Top of DATA TO EXAMINE
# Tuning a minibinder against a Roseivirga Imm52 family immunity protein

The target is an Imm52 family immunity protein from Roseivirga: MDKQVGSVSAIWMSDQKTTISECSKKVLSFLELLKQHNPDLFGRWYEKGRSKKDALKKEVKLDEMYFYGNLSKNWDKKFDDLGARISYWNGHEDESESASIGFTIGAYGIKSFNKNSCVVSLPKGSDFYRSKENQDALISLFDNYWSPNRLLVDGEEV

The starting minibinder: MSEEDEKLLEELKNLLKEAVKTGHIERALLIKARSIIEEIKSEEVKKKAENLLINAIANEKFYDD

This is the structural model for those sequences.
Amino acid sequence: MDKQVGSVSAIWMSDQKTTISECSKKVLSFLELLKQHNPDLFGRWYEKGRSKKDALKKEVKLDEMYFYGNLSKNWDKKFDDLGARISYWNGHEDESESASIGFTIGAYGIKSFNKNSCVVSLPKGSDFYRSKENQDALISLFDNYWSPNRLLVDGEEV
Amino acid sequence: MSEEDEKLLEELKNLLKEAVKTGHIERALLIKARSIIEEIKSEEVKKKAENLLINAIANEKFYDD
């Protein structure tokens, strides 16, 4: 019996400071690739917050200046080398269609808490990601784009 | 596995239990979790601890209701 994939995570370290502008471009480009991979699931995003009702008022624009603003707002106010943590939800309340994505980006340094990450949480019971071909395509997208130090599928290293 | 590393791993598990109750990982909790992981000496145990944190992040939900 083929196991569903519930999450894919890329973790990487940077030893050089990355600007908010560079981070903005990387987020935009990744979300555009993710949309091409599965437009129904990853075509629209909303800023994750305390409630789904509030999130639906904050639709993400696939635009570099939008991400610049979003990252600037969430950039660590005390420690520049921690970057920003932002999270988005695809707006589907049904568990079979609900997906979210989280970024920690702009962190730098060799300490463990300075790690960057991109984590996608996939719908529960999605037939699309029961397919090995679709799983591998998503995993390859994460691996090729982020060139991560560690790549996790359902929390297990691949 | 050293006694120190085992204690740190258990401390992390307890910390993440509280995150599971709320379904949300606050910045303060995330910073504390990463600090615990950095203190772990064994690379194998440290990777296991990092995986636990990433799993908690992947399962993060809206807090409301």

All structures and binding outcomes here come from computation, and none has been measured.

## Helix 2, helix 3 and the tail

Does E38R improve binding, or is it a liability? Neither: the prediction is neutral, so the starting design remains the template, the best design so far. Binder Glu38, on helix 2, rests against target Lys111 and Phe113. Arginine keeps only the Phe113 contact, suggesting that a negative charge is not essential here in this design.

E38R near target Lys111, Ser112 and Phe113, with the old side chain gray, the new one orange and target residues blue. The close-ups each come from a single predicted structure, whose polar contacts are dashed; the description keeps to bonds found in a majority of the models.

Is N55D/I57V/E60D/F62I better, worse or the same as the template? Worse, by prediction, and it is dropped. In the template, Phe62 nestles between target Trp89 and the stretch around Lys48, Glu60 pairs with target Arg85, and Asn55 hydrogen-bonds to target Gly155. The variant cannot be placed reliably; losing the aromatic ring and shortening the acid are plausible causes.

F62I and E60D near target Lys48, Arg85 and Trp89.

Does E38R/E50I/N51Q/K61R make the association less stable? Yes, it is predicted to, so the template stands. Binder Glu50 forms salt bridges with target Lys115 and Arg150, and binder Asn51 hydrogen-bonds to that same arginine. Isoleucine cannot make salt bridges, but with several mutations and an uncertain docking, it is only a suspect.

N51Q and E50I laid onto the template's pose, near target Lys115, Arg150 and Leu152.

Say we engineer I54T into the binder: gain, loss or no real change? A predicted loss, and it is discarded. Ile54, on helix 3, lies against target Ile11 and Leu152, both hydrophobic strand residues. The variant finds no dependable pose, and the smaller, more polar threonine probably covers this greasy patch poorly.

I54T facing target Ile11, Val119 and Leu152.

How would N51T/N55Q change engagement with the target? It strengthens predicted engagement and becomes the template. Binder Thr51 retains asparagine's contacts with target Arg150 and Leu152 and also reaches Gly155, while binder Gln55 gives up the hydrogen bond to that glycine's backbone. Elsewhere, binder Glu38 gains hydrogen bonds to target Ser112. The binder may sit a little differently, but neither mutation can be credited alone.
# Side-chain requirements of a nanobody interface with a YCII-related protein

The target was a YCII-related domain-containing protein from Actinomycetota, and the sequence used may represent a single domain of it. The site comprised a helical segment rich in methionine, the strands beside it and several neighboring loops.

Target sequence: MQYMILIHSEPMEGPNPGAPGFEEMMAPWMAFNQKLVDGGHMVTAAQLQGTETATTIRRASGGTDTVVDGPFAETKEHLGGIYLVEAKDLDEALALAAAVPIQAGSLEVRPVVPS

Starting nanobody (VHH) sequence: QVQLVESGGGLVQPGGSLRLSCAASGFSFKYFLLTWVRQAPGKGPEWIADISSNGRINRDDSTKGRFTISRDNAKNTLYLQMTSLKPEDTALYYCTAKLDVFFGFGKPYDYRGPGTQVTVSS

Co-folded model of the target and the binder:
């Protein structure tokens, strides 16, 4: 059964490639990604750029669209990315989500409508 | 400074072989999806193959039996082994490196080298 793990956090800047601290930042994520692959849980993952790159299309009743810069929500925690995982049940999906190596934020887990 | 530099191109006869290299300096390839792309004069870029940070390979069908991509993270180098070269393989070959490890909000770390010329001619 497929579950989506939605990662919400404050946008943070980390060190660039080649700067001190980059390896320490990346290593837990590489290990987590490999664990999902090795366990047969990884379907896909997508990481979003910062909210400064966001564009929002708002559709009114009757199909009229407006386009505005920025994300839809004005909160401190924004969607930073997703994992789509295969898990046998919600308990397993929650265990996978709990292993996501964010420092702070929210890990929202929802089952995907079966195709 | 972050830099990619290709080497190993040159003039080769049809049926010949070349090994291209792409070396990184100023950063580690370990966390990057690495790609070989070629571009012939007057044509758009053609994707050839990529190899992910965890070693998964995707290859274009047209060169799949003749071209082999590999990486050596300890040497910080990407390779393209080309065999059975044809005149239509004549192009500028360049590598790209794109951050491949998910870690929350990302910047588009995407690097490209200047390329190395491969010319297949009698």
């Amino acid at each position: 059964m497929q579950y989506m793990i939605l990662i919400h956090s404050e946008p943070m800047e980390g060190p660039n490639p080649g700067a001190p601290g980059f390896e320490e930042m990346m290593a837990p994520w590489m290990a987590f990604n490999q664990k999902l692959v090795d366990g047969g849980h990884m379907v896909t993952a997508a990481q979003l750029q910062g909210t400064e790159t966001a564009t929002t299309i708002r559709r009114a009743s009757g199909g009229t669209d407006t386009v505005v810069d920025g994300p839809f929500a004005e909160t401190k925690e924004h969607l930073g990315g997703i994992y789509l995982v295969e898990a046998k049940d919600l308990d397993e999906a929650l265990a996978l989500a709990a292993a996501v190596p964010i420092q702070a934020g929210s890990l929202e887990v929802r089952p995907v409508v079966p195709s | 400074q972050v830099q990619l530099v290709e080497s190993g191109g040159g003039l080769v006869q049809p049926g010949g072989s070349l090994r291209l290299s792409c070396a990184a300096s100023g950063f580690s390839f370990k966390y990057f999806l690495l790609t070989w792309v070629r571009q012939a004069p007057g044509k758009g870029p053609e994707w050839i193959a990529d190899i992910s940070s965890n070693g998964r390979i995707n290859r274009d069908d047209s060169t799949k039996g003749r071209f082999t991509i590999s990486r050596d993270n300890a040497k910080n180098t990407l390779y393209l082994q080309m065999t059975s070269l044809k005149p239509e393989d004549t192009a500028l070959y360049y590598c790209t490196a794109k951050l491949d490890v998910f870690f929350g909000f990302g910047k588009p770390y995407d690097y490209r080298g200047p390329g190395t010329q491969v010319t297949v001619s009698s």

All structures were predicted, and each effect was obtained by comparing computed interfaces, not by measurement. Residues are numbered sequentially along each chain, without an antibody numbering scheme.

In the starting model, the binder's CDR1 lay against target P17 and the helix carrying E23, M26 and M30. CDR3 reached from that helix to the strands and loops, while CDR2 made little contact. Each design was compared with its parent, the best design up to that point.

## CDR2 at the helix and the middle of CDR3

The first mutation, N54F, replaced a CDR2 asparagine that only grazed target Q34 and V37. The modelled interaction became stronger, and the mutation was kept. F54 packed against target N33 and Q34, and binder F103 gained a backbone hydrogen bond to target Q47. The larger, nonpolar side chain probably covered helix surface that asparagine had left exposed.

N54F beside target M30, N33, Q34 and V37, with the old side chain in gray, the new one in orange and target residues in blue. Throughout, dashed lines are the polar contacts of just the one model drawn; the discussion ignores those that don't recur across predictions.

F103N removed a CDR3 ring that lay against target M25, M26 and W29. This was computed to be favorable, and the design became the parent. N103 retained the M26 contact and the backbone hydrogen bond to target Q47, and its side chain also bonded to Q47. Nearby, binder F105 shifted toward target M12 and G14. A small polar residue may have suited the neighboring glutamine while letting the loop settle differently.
Bottom of DATA TO EXAMINE
• _EXERCISE_:
Out of the data above, give again only the lines starting at the one holding "Does E38R/E50I/N51Q/K61R make" and ending at the one holding "Co-folded model of", unchanged.

• _RESULT OF THE TASK_:
Does E38R/E50I/N51Q/K61R make the association less stable? Yes, it is predicted to, so the template stands. Binder Glu50 forms salt bridges with target Lys115 and Arg150, and binder Asn51 hydrogen-bonds to that same arginine. Isoleucine cannot make salt bridges, but with several mutations and an uncertain docking, it is only a suspect.

N51Q and E50I laid onto the template's pose, near target Lys115, Arg150 and Leu152.

Say we engineer I54T into the binder: gain, loss or no real change? A predicted loss, and it is discarded. Ile54, on helix 3, lies against target Ile11 and Leu152, both hydrophobic strand residues. The variant finds no dependable pose, and the smaller, more polar threonine probably covers this greasy patch poorly.

I54T facing target Ile11, Val119 and Leu152.

How would N51T/N55Q change engagement with the target? It strengthens predicted engagement and becomes the template. Binder Thr51 retains asparagine's contacts with target Arg150 and Leu152 and also reaches Gly155, while binder Gln55 gives up the hydrogen bond to that glycine's backbone. Elsewhere, binder Glu38 gains hydrogen bonds to target Ser112. The binder may sit a little differently, but neither mutation can be credited alone.
# Side-chain requirements of a nanobody interface with a YCII-related protein

The target was a YCII-related domain-containing protein from Actinomycetota, and the sequence used may represent a single domain of it. The site comprised a helical segment rich in methionine, the strands beside it and several neighboring loops.

Target sequence: MQYMILIHSEPMEGPNPGAPGFEEMMAPWMAFNQKLVDGGHMVTAAQLQGTETATTIRRASGGTDTVVDGPFAETKEHLGGIYLVEAKDLDEALALAAAVPIQAGSLEVRPVVPS

Starting nanobody (VHH) sequence: QVQLVESGGGLVQPGGSLRLSCAASGFSFKYFLLTWVRQAPGKGPEWIADISSNGRINRDDSTKGRFTISRDNAKNTLYLQMTSLKPEDTALYYCTAKLDVFFGFGKPYDYRGPGTQVTVSS

Co-folded model of the target and the binder:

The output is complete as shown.